一直以为是他们家的孩子懂事听话,现在才发现是被拘着性子。
也是,豆丁大的娃娃,喜欢玩喜欢闹才是本性,反倒是他们家这些乖乖识字背书的萝卜头有点反常。
“娘,”大牛跑过来,“你也一起来啊,风筝飞的好高。”
“你自己玩吧,”王氏笑语盈盈,柔和的气质从内由外散发,“娘在一旁看着就好。”
突然间,王氏升出一股感慨。
以往要么为生活奔波,要么为家务劳作,出来玩后,才察觉畅快的玩耍如此可贵。
不仅儿子,就连她自己,也觉得心里松快许多。
天高云卷下,满身绿意,勃勃的生机让人突然感觉,除了生离死别,压根没有什么过不去的坎儿。
豁然开朗后,顿时弯起来眼眸,“娘,之前是儿媳狭隘了!”
她有这么好的相公,如此乖巧的孩子,还有那么和善的婆婆,没道理为一些还没有发生的事烦恼。
“你能想明白就好,”姜暖虽然疑惑王氏为何突然说这话,察觉到她的心态变后,温柔的劝解,“良辰美景奈何天,赏心乐事谁家院,似水流年,应为如花美眷。”
像她,哪怕已经三十六岁,依旧有一颗二十六岁的不老心,每天起床第一件事就是在心里默念一句:老娘天下第一美。

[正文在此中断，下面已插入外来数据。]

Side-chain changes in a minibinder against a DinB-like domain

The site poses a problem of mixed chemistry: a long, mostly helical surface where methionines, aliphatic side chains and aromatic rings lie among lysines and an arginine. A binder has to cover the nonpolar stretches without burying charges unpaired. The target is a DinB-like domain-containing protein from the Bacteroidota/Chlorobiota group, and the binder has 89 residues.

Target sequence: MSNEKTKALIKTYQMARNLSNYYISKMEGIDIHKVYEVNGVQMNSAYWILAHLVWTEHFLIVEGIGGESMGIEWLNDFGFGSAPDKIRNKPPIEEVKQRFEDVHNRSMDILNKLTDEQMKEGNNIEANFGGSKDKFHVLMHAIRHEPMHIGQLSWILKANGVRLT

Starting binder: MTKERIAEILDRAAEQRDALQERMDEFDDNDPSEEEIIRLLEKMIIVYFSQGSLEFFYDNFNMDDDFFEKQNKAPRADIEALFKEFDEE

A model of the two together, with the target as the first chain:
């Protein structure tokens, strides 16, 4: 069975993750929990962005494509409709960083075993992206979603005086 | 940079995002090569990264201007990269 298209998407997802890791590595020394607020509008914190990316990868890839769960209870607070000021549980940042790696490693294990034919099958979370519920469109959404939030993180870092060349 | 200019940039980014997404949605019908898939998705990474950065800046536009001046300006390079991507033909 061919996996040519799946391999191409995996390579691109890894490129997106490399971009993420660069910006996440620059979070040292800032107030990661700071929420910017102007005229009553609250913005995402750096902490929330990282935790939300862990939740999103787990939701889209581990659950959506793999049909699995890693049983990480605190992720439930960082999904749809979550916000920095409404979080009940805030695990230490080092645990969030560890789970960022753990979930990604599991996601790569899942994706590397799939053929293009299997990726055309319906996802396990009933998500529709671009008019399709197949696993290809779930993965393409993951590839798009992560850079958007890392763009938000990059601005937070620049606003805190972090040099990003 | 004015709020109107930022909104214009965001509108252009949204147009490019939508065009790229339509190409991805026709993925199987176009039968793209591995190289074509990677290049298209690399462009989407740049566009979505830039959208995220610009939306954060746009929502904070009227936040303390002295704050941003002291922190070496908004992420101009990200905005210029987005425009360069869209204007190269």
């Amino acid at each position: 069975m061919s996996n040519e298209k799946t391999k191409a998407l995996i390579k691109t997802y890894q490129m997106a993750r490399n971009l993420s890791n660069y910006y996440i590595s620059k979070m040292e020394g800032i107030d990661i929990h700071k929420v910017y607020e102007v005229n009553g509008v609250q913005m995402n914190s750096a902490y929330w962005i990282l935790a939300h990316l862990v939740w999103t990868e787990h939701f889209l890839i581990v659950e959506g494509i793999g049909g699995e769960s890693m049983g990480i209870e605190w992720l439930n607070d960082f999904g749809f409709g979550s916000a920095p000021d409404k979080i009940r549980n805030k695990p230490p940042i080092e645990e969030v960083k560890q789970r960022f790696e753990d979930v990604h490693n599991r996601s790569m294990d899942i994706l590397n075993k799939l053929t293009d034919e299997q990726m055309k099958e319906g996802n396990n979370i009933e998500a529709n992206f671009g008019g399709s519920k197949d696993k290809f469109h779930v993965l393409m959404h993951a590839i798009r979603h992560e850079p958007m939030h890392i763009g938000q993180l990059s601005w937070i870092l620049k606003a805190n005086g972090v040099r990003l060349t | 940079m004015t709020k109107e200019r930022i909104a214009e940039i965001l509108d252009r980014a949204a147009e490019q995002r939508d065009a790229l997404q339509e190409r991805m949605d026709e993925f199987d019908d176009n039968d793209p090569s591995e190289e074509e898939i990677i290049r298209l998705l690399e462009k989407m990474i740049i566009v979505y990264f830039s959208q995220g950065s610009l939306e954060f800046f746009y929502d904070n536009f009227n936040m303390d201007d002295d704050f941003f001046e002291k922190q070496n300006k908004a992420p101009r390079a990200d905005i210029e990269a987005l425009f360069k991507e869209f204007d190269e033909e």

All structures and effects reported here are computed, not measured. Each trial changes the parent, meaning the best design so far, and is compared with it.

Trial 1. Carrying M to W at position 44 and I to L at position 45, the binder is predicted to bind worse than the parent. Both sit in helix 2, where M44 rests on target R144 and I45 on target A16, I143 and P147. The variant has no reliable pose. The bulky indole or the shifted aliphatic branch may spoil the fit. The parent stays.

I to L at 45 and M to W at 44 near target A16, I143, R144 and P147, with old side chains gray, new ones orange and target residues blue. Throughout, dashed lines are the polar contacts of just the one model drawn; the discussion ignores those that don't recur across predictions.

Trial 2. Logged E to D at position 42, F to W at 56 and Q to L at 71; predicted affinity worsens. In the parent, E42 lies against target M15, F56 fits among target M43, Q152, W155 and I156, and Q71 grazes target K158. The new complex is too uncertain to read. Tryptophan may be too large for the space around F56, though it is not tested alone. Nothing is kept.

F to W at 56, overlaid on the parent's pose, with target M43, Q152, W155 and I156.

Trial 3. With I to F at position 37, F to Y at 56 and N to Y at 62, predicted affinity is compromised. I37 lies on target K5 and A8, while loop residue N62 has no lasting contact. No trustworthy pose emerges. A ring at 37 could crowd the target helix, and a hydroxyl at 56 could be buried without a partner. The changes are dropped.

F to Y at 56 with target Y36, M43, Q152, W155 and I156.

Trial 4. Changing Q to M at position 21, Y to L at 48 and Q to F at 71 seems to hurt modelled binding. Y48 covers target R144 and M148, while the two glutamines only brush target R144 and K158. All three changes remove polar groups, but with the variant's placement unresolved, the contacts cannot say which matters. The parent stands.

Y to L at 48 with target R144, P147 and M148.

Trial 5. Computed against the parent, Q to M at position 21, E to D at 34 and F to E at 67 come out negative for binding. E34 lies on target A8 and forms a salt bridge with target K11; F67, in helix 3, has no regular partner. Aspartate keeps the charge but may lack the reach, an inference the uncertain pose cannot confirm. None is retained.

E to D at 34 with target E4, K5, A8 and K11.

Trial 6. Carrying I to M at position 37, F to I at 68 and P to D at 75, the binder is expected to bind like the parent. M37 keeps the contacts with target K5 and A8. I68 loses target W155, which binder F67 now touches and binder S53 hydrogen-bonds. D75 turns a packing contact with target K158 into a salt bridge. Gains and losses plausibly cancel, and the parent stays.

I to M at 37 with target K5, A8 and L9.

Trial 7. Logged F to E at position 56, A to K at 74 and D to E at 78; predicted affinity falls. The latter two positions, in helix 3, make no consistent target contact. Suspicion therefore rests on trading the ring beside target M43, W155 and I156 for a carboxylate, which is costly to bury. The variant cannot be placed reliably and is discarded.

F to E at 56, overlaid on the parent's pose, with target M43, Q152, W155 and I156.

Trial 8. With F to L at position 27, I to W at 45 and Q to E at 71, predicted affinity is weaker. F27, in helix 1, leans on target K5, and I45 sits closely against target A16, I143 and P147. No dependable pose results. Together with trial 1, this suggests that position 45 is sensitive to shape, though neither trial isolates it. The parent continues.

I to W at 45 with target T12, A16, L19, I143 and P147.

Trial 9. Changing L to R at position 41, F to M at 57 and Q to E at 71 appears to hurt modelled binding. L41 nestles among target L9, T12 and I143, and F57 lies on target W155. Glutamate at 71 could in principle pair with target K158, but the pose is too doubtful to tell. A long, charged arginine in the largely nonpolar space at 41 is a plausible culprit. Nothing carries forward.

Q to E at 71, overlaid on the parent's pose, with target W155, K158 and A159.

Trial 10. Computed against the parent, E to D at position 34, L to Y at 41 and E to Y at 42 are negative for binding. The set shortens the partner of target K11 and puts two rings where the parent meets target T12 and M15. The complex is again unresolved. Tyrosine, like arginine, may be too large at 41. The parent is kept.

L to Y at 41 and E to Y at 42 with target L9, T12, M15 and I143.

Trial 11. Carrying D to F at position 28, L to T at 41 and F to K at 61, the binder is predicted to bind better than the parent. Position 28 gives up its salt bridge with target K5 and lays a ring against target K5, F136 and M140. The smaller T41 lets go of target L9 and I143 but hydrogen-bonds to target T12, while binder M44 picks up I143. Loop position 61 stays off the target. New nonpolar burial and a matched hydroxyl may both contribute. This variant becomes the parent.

王氏的诗词并不好,但是莫名的把这些话都牢牢记在心里。
她感觉句子里流露的韵味很美很美。
老太太也很开心,笑呵呵地看着两人,脸上笑出了一道道深浅不一的褶皱,“不错不错,以后有机会多出来玩玩。”
“可以!”
说话间,突然来了一个人。
“东家,”孙老提着两条肥美的鱼过来,“家里儿孙刚捉到的,给你们尝尝。”
说话间,被稻草串起来的鱼还甩了甩尾巴,很是活泼。
“多谢老哥哥,”黄老太笑着接过来,“老三媳妇,赶紧的,捡几块糕点让老人家尝尝味道。”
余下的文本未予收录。